*** Opening of SUPPLIED MATERIAL ***

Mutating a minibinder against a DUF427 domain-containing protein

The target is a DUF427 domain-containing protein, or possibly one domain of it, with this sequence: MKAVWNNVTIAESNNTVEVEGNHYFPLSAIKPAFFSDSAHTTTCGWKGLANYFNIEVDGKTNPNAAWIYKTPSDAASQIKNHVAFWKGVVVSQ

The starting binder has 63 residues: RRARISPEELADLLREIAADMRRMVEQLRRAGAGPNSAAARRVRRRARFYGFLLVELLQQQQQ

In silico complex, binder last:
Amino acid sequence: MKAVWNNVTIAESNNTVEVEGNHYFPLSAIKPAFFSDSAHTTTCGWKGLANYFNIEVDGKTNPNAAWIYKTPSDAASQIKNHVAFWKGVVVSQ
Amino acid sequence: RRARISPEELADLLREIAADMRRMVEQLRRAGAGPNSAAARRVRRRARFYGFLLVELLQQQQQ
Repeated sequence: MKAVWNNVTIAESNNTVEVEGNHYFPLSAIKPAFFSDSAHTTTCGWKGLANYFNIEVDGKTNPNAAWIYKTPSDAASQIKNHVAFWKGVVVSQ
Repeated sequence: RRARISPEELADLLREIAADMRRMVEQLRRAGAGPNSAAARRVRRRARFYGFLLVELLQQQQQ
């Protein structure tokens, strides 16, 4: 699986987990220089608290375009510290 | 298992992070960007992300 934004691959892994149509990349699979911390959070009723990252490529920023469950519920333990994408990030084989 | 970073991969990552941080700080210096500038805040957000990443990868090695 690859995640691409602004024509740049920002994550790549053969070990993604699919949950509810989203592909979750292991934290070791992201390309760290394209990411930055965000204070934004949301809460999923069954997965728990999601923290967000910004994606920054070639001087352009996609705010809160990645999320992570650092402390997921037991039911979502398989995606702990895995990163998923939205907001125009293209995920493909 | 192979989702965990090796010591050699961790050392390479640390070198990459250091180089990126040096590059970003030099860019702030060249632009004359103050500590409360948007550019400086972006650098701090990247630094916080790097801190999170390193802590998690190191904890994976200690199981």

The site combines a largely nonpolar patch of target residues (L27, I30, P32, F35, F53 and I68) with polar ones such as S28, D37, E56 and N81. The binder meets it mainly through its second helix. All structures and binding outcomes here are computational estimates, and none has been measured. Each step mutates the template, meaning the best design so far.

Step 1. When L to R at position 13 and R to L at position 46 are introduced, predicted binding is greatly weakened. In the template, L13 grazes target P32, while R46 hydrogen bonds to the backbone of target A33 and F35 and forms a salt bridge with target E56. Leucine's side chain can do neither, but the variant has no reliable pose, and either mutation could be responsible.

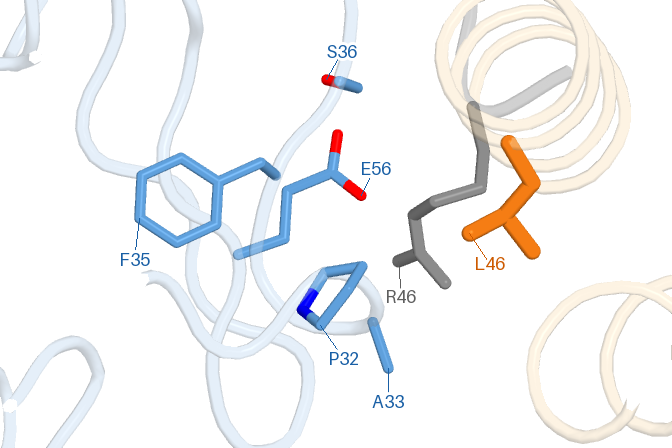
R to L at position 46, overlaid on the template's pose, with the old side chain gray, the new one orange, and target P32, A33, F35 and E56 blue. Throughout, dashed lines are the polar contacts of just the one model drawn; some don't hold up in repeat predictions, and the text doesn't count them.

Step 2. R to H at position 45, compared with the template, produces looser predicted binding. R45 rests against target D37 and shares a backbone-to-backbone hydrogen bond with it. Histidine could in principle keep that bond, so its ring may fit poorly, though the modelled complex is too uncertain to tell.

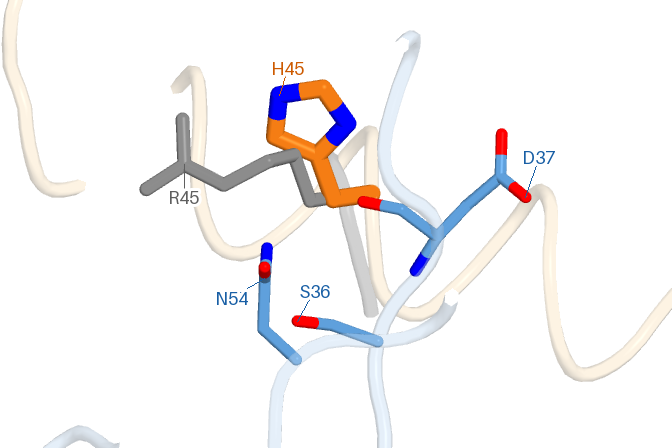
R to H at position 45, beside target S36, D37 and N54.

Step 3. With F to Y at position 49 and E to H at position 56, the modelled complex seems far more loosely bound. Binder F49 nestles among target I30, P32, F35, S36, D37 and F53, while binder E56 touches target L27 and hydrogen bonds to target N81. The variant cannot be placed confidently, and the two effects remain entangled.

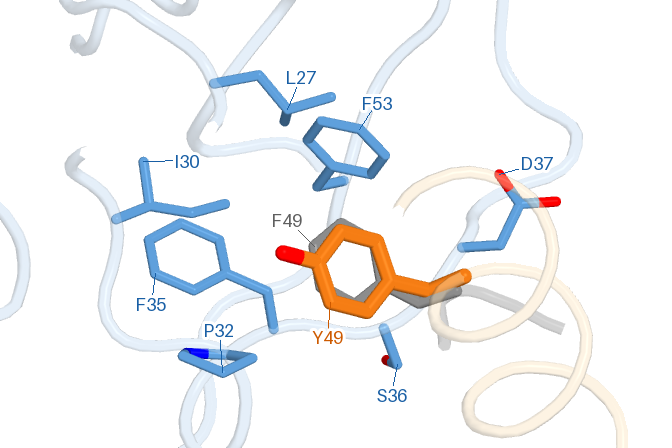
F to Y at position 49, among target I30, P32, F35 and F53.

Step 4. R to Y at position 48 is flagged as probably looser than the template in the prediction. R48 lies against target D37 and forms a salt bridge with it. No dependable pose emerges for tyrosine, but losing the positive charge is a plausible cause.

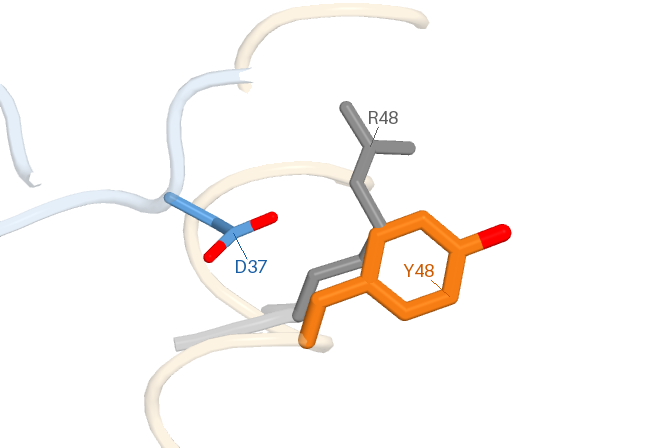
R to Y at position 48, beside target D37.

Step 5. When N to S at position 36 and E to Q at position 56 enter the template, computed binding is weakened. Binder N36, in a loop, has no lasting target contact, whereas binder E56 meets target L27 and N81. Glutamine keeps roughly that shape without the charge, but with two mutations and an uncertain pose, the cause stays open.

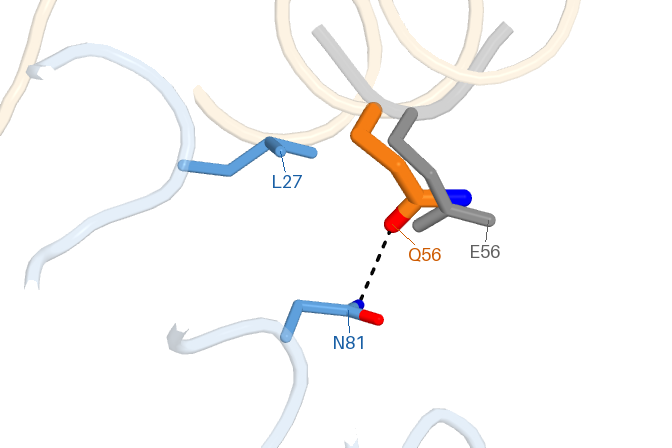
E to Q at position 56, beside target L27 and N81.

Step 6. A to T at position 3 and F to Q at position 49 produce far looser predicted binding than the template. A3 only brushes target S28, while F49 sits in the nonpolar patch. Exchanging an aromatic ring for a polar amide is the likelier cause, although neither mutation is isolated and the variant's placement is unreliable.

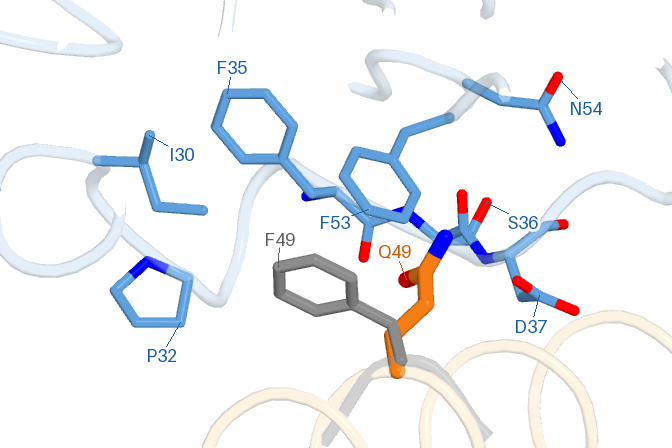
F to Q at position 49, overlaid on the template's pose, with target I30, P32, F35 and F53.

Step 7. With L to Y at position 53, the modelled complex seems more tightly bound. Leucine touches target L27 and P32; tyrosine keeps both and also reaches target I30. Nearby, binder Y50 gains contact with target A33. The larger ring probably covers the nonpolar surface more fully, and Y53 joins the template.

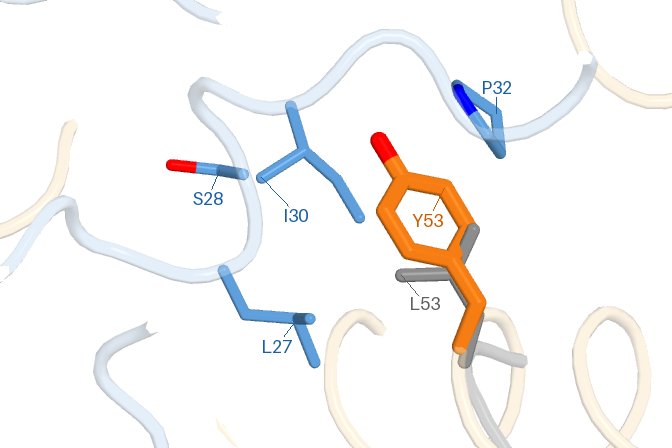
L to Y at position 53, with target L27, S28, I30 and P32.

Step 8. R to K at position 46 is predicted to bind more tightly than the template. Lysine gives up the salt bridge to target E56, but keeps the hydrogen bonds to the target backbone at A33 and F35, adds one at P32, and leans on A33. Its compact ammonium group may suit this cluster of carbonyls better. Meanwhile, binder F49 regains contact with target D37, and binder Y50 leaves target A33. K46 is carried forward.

*** Close of SUPPLIED MATERIAL ***

» TASK TO COMPLETE
The answer should be all lines from the entries above that hold the word "domain".

» SOLUTION FOR THIS PROBLEM
Mutating a minibinder against a DUF427 domain-containing protein
The target is a DUF427 domain-containing protein, or possibly one domain of it, with this sequence: MKAVWNNVTIAESNNTVEVEGNHYFPLSAIKPAFFSDSAHTTTCGWKGLANYFNIEVDGKTNPNAAWIYKTPSDAASQIKNHVAFWKGVVVSQ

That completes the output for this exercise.